Kenneth Hodge, who police say was fatally shot Oct. 25 by his brother, had turned his life around after his release from prison two years ago, people who knew him said.
The 32-year-old was an apprentice plumber and was working towards getting a plumbing license, according to family members.
He had his own apartment in Cheviot. He had a girlfriend.
He also had been a featured speaker at a law enforcement conference at Yale University’s law school, to share his story of redemption after spending more than 11 years in prison.
“He had changed his heart, had got himself together and was working to do good,” his father, Paul Hodge, told The Enquirer.
That was shattered when police say Kenneth Hodge's 33-year-old brother, Kurtis, shot him multiple times – an incident Paul Hodge blamed on Kurtis' intoxication and misdirected rage. He said Kurtis was living with their mother, Paul’s former wife, in an apartment below Kenneth’s.
The two brothers were going in different directions, their father said. Kurtis, he said, “was fighting his own demons” and tended to blame others “for his own shortcomings.” Kurtis had faced drug and gun charges in recent years.

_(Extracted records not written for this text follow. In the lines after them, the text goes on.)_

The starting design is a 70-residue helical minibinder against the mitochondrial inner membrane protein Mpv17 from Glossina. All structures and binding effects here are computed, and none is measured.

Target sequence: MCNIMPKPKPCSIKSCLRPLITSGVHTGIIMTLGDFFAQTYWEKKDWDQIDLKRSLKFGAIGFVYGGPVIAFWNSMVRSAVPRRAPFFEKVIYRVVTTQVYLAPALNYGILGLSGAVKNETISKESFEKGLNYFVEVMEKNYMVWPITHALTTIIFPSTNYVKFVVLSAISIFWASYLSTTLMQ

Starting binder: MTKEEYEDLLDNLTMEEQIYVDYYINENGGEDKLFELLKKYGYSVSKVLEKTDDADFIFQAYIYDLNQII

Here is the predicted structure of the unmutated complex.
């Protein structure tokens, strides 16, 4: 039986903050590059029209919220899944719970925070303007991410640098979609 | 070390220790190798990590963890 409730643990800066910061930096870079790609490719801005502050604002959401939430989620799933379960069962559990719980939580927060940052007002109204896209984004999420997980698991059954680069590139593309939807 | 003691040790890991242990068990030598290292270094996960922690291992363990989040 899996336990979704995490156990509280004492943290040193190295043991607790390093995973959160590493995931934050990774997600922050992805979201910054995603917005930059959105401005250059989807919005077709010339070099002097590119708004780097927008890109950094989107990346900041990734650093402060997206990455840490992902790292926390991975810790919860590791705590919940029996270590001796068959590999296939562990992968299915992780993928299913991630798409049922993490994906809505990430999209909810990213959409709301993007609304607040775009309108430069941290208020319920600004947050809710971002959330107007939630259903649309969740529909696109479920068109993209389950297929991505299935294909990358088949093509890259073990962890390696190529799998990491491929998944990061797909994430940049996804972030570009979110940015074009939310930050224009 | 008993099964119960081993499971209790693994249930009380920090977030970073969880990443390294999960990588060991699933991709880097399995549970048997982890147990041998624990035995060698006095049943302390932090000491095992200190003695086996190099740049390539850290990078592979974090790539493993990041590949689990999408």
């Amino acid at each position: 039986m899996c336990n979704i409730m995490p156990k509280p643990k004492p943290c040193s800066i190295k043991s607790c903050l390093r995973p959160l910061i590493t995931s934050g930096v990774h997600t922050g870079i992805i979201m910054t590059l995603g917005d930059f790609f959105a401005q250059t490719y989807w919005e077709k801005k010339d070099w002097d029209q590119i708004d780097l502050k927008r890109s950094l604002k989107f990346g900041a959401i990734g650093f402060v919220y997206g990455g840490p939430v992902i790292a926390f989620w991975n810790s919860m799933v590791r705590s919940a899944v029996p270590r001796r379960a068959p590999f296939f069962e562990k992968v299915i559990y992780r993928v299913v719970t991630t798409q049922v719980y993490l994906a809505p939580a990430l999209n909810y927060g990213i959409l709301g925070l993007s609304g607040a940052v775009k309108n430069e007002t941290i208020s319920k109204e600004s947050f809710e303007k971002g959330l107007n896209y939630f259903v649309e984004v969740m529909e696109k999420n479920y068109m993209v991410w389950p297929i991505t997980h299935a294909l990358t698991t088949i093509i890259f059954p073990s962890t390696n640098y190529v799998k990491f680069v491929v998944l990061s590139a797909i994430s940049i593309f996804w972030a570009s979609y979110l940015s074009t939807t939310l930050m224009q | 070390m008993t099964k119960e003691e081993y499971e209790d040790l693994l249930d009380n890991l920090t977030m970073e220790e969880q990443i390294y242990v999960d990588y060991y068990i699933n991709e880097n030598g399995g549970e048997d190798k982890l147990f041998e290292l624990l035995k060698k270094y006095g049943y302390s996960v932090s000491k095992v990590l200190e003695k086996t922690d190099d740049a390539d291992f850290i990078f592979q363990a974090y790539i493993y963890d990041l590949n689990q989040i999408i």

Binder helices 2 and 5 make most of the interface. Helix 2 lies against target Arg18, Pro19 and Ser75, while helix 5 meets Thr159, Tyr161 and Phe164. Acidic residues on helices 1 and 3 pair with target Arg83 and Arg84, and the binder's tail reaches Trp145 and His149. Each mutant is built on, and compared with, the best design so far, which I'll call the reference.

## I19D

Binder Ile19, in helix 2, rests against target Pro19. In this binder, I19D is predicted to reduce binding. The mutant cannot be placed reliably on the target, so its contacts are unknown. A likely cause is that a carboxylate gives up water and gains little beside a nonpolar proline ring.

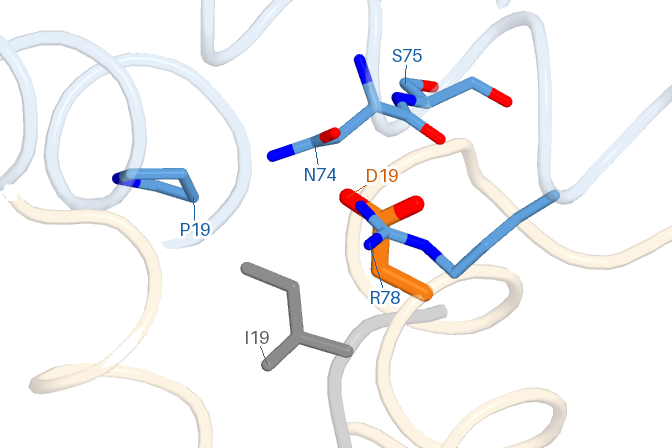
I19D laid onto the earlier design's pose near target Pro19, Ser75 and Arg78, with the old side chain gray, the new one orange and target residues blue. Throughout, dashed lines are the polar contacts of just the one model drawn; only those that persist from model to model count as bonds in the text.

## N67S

Kenneth, he said, had calmed his brother down earlier that day. But by the evening, Kurtis “was back to losing it and going off.”
Paul Hodge said Kenneth was “trying to talk sense into him.”
Police say in court documents that Kurtis shot his brother in the upper torso and both thighs. When Kenneth tried to run, Kurtis shot him in the back, the documents say.
Paul Hodge said the shooting is "the hardest thing any father could deal with." He hopes Kurtis "takes the time that he has and gets his spirit right – in other words, makes amends with God."
The Enquirer talked to Kenneth Hodge in 2019, shortly after his release from prison. He described how he went through a personal transformation in prison.
He put his mind to work. He earned a GED. He learned skills including plumbing. He completed classes on victim awareness and anger management. He developed a work ethic that he said had been dormant.
It was a remarkable transformation from where he had been as an 18-year-old, when he was arrested for an armed robbery that received national attention. Kenneth described himself as being filled with anger and lacking direction at the time.
The incident that sent him to prison happened in 2007. Kenneth and two others robbed Boy Scouts and their fathers who were selling Christmas trees in North College Hill to raise money for their troop.
Kenneth was sentenced to 18 years in prison. But attorneys with the Ohio Justice and Policy Center fought for his early release after he’d served more than half of that sentence. In 2019, a Hamilton County judge ordered that Kenneth’s prison sentence be suspended, and he was released.
David Singleton, who heads the OJPC, said Kenneth had been doing everything right since his release from prison.
“He was determined that he was going to do it the right way,” Singleton said. “I’m proud of him. I’m proud of who he became.”